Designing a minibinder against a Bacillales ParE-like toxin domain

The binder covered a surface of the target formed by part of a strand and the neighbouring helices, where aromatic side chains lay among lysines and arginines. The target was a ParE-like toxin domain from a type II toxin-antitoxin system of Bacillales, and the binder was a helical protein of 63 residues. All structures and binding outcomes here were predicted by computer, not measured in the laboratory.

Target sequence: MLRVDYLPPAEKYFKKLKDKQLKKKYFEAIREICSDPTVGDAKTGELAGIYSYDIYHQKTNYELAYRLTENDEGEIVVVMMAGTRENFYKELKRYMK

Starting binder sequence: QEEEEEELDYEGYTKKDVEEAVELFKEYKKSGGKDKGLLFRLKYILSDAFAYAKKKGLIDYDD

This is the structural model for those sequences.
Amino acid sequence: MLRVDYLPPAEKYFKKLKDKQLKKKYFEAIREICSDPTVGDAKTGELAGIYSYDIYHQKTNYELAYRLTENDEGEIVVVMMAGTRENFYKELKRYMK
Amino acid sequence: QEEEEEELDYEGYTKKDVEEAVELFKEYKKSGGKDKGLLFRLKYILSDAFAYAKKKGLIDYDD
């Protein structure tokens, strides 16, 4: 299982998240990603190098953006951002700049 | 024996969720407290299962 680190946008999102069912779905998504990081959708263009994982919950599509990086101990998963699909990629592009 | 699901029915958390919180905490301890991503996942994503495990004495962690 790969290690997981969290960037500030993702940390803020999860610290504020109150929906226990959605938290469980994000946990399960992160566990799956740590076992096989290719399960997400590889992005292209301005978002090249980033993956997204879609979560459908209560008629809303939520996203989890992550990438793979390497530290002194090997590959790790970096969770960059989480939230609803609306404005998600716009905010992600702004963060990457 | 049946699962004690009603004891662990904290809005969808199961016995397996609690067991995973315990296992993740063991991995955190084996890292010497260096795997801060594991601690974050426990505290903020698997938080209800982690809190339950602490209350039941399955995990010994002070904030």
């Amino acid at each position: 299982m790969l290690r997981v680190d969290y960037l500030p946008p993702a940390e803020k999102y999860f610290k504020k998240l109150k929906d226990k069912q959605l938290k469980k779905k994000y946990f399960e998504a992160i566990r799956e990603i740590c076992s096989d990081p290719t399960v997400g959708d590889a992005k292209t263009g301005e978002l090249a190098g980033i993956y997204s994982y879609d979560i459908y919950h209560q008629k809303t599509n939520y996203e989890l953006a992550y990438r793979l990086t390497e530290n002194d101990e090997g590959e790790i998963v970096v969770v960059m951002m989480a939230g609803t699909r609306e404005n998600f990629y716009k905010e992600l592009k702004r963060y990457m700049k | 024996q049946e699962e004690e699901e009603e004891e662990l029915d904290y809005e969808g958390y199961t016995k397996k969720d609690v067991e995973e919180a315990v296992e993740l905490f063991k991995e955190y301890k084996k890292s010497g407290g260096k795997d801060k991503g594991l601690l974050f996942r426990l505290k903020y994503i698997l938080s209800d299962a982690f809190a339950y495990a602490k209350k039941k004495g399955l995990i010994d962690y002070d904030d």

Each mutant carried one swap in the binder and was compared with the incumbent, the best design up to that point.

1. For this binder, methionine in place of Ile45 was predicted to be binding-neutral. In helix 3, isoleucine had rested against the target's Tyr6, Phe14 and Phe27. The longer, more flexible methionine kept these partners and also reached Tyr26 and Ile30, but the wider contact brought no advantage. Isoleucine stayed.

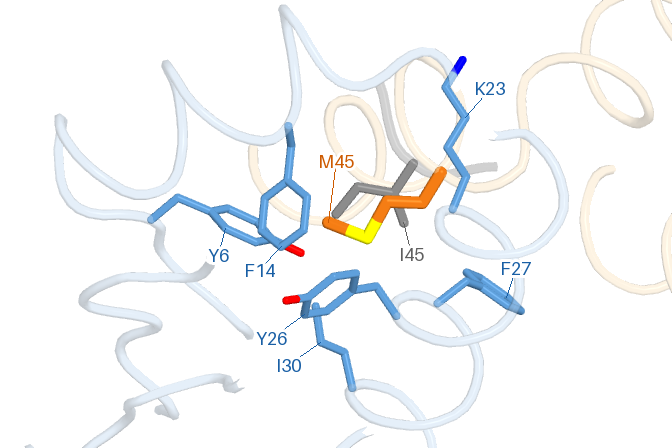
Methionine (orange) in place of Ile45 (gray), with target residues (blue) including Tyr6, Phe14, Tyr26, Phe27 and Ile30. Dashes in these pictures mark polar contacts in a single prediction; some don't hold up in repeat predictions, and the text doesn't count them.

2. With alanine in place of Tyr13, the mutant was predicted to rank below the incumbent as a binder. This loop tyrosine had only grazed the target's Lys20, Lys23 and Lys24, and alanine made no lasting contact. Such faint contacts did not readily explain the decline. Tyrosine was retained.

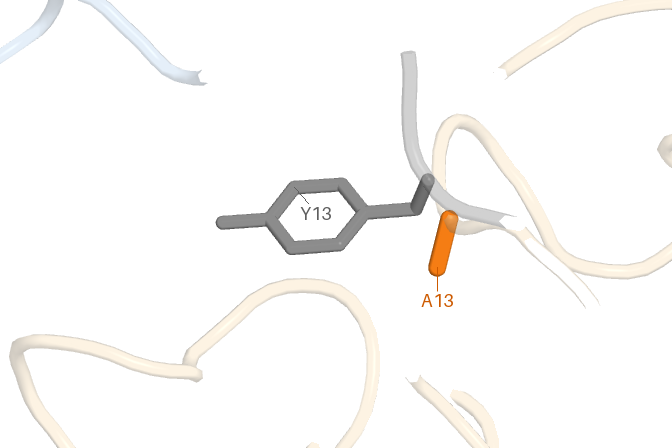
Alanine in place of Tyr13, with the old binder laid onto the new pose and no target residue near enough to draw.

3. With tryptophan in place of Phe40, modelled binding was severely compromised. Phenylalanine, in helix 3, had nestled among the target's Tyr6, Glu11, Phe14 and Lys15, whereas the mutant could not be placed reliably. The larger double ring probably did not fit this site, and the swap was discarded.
★ ★ ★ ★
▶ [Work instruction]: Copy out the listing word for word and skip its pictures.

▶ [Written answer]:
Designing a minibinder against a Bacillales ParE-like toxin domain

The binder covered a surface of the target formed by part of a strand and the neighbouring helices, where aromatic side chains lay among lysines and arginines. The target was a ParE-like toxin domain from a type II toxin-antitoxin system of Bacillales, and the binder was a helical protein of 63 residues. All structures and binding outcomes here were predicted by computer, not measured in the laboratory.

Target sequence: MLRVDYLPPAEKYFKKLKDKQLKKKYFEAIREICSDPTVGDAKTGELAGIYSYDIYHQKTNYELAYRLTENDEGEIVVVMMAGTRENFYKELKRYMK

Starting binder sequence: QEEEEEELDYEGYTKKDVEEAVELFKEYKKSGGKDKGLLFRLKYILSDAFAYAKKKGLIDYDD

This is the structural model for those sequences.
Amino acid sequence: MLRVDYLPPAEKYFKKLKDKQLKKKYFEAIREICSDPTVGDAKTGELAGIYSYDIYHQKTNYELAYRLTENDEGEIVVVMMAGTRENFYKELKRYMK
Amino acid sequence: QEEEEEELDYEGYTKKDVEEAVELFKEYKKSGGKDKGLLFRLKYILSDAFAYAKKKGLIDYDD
């Protein structure tokens, strides 16, 4: 299982998240990603190098953006951002700049 | 024996969720407290299962 680190946008999102069912779905998504990081959708263009994982919950599509990086101990998963699909990629592009 | 699901029915958390919180905490301890991503996942994503495990004495962690 790969290690997981969290960037500030993702940390803020999860610290504020109150929906226990959605938290469980994000946990399960992160566990799956740590076992096989290719399960997400590889992005292209301005978002090249980033993956997204879609979560459908209560008629809303939520996203989890992550990438793979390497530290002194090997590959790790970096969770960059989480939230609803609306404005998600716009905010992600702004963060990457 | 049946699962004690009603004891662990904290809005969808199961016995397996609690067991995973315990296992993740063991991995955190084996890292010497260096795997801060594991601690974050426990505290903020698997938080209800982690809190339950602490209350039941399955995990010994002070904030």
């Amino acid at each position: 299982m790969l290690r997981v680190d969290y960037l500030p946008p993702a940390e803020k999102y999860f610290k504020k998240l109150k929906d226990k069912q959605l938290k469980k779905k994000y946990f399960e998504a992160i566990r799956e990603i740590c076992s096989d990081p290719t399960v997400g959708d590889a992005k292209t263009g301005e978002l090249a190098g980033i993956y997204s994982y879609d979560i459908y919950h209560q008629k809303t599509n939520y996203e989890l953006a992550y990438r793979l990086t390497e530290n002194d101990e090997g590959e790790i998963v970096v969770v960059m951002m989480a939230g609803t699909r609306e404005n998600f990629y716009k905010e992600l592009k702004r963060y990457m700049k | 024996q049946e699962e004690e699901e009603e004891e662990l029915d904290y809005e969808g958390y199961t016995k397996k969720d609690v067991e995973e919180a315990v296992e993740l905490f063991k991995e955190y301890k084996k890292s010497g407290g260096k795997d801060k991503g594991l601690l974050f996942r426990l505290k903020y994503i698997l938080s209800d299962a982690f809190a339950y495990a602490k209350k039941k004495g399955l995990i010994d962690y002070d904030d």

Each mutant carried one swap in the binder and was compared with the incumbent, the best design up to that point.

1. For this binder, methionine in place of Ile45 was predicted to be binding-neutral. In helix 3, isoleucine had rested against the target's Tyr6, Phe14 and Phe27. The longer, more flexible methionine kept these partners and also reached Tyr26 and Ile30, but the wider contact brought no advantage. Isoleucine stayed.

Methionine (orange) in place of Ile45 (gray), with target residues (blue) including Tyr6, Phe14, Tyr26, Phe27 and Ile30. Dashes in these pictures mark polar contacts in a single prediction; some don't hold up in repeat predictions, and the text doesn't count them.

2. With alanine in place of Tyr13, the mutant was predicted to rank below the incumbent as a binder. This loop tyrosine had only grazed the target's Lys20, Lys23 and Lys24, and alanine made no lasting contact. Such faint contacts did not readily explain the decline. Tyrosine was retained.

Alanine in place of Tyr13, with the old binder laid onto the new pose and no target residue near enough to draw.

3. With tryptophan in place of Phe40, modelled binding was severely compromised. Phenylalanine, in helix 3, had nestled among the target's Tyr6, Glu11, Phe14 and Lys15, whereas the mutant could not be placed reliably. The larger double ring probably did not fit this site, and the swap was discarded.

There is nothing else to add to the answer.